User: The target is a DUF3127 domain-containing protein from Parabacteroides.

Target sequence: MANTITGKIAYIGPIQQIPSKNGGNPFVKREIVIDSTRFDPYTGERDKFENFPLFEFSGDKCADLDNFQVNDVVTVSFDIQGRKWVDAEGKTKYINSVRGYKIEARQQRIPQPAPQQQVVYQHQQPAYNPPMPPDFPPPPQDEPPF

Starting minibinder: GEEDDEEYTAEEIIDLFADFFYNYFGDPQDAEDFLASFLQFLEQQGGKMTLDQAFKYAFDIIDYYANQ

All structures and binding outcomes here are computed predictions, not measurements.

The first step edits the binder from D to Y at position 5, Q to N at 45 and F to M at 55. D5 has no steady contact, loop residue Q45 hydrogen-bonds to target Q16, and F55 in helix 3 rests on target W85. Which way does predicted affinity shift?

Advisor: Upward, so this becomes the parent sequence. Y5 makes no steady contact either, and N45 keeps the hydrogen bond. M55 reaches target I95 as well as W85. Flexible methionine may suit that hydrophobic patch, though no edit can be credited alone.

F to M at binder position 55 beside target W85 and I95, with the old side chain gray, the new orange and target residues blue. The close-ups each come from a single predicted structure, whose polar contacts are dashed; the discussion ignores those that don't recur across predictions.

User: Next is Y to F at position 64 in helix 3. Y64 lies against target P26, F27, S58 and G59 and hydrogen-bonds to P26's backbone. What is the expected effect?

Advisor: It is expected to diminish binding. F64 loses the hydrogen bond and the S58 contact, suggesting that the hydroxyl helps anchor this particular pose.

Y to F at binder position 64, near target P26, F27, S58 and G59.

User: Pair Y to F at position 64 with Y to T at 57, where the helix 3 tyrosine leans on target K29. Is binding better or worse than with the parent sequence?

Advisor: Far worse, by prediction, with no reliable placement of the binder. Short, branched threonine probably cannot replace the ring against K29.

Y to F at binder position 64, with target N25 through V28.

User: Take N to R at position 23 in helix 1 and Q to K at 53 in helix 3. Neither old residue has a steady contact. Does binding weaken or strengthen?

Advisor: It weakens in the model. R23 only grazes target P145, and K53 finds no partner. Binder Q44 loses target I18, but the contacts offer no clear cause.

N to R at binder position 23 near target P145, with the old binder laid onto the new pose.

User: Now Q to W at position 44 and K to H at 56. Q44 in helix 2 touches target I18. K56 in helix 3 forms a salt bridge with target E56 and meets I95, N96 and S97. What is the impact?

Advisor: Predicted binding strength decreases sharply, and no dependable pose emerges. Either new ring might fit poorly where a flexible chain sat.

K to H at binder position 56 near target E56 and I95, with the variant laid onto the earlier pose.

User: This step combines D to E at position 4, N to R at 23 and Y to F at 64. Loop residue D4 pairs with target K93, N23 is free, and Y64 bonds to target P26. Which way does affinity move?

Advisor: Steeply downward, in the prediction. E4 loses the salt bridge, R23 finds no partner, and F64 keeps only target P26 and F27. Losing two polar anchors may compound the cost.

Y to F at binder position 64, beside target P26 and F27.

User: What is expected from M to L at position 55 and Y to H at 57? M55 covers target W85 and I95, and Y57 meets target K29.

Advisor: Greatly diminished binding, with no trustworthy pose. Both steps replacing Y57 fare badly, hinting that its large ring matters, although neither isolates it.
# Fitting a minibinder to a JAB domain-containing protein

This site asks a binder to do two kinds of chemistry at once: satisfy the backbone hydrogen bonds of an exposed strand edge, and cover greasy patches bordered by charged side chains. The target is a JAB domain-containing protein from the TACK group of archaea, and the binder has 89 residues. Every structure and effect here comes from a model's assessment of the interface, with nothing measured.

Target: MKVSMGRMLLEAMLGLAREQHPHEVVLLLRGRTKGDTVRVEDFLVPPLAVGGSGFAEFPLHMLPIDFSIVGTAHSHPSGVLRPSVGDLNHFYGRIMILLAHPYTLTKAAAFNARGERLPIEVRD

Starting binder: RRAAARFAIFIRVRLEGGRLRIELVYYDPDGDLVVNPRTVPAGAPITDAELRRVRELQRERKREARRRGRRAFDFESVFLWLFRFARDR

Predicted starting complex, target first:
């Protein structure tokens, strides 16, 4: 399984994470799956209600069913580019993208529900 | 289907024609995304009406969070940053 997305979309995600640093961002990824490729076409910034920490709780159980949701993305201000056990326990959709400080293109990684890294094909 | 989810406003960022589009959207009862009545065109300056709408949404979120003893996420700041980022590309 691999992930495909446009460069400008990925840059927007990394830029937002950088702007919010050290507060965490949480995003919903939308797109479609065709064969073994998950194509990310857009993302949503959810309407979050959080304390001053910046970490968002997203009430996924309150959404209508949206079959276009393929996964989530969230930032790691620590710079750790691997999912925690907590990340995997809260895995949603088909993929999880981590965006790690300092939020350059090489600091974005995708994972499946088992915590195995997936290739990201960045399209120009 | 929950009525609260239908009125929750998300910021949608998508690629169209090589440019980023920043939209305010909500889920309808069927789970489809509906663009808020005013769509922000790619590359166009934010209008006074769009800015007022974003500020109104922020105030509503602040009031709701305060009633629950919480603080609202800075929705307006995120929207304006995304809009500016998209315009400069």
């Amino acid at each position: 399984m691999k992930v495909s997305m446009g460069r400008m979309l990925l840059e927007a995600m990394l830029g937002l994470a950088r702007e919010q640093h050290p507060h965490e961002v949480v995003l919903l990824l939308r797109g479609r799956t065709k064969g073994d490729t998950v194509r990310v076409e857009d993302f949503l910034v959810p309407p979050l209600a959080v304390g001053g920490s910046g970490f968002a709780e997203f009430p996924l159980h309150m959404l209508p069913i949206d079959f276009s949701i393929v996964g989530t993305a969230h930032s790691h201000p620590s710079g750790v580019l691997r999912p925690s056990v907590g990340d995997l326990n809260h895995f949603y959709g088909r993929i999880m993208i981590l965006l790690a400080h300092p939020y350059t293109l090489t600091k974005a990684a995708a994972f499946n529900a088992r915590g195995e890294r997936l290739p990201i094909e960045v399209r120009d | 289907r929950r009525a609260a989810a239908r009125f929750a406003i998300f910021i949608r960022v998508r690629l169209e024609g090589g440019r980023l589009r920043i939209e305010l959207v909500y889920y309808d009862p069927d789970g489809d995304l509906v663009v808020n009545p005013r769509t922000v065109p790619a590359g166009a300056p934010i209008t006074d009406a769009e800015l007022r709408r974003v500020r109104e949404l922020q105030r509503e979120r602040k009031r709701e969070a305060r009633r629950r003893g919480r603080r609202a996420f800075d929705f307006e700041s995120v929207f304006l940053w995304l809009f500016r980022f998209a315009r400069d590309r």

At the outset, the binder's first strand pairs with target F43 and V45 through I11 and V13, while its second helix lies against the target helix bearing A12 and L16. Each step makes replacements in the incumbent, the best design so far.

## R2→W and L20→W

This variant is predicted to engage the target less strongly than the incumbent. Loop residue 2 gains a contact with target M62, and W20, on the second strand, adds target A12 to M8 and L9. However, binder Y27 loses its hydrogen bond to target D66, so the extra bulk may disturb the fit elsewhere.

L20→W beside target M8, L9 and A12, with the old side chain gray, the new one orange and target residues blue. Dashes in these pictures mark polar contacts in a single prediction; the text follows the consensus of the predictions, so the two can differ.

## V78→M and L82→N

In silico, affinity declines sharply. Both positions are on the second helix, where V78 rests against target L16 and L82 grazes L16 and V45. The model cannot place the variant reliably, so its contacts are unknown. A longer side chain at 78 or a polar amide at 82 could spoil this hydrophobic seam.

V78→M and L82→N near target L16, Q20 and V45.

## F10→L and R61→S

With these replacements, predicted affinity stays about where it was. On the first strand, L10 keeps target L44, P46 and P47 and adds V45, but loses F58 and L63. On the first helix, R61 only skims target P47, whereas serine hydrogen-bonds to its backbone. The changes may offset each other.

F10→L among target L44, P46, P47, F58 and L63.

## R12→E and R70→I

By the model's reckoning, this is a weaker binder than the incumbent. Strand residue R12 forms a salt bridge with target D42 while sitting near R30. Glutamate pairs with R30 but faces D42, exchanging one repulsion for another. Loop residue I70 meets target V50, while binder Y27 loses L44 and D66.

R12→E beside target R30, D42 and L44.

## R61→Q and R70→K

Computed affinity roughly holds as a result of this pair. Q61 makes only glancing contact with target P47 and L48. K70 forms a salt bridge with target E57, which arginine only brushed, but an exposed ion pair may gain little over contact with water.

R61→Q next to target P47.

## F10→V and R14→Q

Problem:
Whichever lines of the material hold the word "forms", find and copy them.

Solution for this exercise:
User: Now Q to W at position 44 and K to H at 56. Q44 in helix 2 touches target I18. K56 in helix 3 forms a salt bridge with target E56 and meets I95, N96 and S97. What is the impact?
By the model's reckoning, this is a weaker binder than the incumbent. Strand residue R12 forms a salt bridge with target D42 while sitting near R30. Glutamate pairs with R30 but faces D42, exchanging one repulsion for another. Loop residue I70 meets target V50, while binder Y27 loses L44 and D66.
Computed affinity roughly holds as a result of this pair. Q61 makes only glancing contact with target P47 and L48. K70 forms a salt bridge with target E57, which arginine only brushed, but an exposed ion pair may gain little over contact with water.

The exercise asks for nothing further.